Most multi-socket Intel i7-class (Nehalem, Westmere) motherboards have one I/O hub per socket. Since the system memory is directly connected to each CPU, DMA accesses that are "local" (fetching memory from the CPU connected to the same IOH as the GPU doing the DMA access) are much faster than nonlocal ones (fetching memory from the CPU connected to the other IOH, a transaction that has to be satisfied via the QPI interconnect that links the two CPUs).
IMPORTANT NOTE: unfortunately it is common for SBIOS's to configure systems for interleaving, which causes contiguous memory allocations to be interleaved between the sockets. This mitigates performance cliffs from local/nonlocal access for the CPUs (one way to think of it: it makes all memory accesses equally bad for both sockets), but wreaks havoc with GPU access to the data since it causes every other page on a 2-socket system to be nonlocal.
Nehalem and Westmere class systems don't seem to suffer from this problem if the system only has one IOH.
(By the way, Sandy Bridge class processors take another step down this path by integrating the PCI Express support into the CPU, so with Sandy Bridge, multi-socket machines automatically have multiple IOH's.)

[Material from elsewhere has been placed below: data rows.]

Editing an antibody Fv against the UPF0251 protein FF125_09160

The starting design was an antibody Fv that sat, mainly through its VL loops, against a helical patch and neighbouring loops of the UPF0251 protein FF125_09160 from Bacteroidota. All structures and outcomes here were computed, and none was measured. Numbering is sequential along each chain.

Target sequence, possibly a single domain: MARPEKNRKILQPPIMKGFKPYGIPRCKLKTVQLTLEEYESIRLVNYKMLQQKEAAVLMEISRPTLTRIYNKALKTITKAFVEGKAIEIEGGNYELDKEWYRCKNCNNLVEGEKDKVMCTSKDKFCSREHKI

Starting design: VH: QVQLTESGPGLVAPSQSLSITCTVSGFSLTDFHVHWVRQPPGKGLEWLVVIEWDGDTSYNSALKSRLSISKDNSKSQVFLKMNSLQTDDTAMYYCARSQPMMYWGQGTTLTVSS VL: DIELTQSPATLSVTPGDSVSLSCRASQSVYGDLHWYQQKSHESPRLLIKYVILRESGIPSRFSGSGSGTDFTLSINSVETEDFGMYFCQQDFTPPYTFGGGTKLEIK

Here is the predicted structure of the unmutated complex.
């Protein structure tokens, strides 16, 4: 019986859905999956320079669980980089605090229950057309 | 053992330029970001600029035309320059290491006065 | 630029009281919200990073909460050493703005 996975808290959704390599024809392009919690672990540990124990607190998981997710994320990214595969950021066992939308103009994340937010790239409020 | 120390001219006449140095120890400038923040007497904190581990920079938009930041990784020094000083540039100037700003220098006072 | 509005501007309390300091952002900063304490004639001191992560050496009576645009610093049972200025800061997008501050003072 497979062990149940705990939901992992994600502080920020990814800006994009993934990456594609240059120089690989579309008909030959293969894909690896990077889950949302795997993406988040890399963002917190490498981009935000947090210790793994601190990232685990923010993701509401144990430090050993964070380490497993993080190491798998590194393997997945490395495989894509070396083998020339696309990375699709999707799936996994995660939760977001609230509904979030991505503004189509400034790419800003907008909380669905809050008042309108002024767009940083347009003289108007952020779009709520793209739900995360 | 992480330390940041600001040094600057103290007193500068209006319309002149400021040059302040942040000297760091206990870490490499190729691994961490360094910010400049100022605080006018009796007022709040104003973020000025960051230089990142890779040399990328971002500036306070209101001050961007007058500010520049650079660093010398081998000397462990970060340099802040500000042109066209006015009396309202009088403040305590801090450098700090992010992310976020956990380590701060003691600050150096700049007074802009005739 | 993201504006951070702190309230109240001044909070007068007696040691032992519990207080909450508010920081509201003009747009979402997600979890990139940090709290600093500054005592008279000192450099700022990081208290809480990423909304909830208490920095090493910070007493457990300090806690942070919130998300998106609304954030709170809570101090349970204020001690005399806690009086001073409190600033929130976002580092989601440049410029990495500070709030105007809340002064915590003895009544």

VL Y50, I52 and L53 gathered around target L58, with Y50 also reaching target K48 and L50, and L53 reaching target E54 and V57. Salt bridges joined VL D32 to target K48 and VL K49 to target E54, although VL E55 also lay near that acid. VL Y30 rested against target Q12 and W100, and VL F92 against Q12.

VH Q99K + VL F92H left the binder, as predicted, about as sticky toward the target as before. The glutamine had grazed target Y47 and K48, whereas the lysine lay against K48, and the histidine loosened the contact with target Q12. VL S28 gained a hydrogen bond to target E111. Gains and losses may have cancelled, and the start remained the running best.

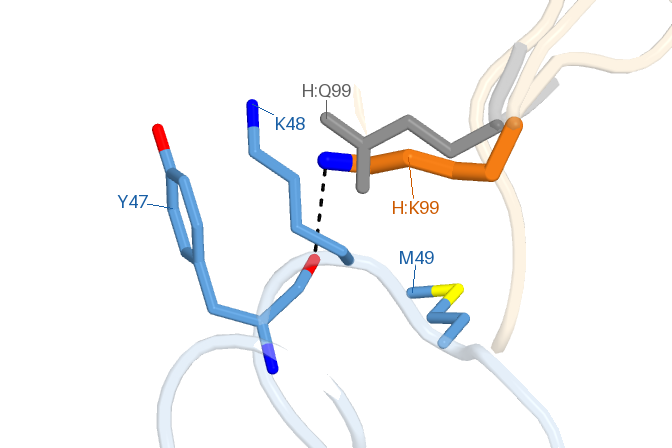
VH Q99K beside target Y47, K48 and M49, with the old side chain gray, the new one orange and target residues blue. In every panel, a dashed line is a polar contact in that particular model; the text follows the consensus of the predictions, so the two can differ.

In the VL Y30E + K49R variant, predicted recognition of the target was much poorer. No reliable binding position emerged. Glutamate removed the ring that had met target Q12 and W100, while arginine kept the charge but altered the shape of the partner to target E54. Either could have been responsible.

You can investigate this hypothesis by either running your test using a tool that pins it to a socket (numactl on Linux, if it's available) or by using platform-dependent code to steer the allocations and threads to run on a specific socket. You can learn a lot without getting fancy - just call a function with global effects at the beginning of main() to force everything onto one socket or another, and see if that has a big impact on your PCIe transfer performance.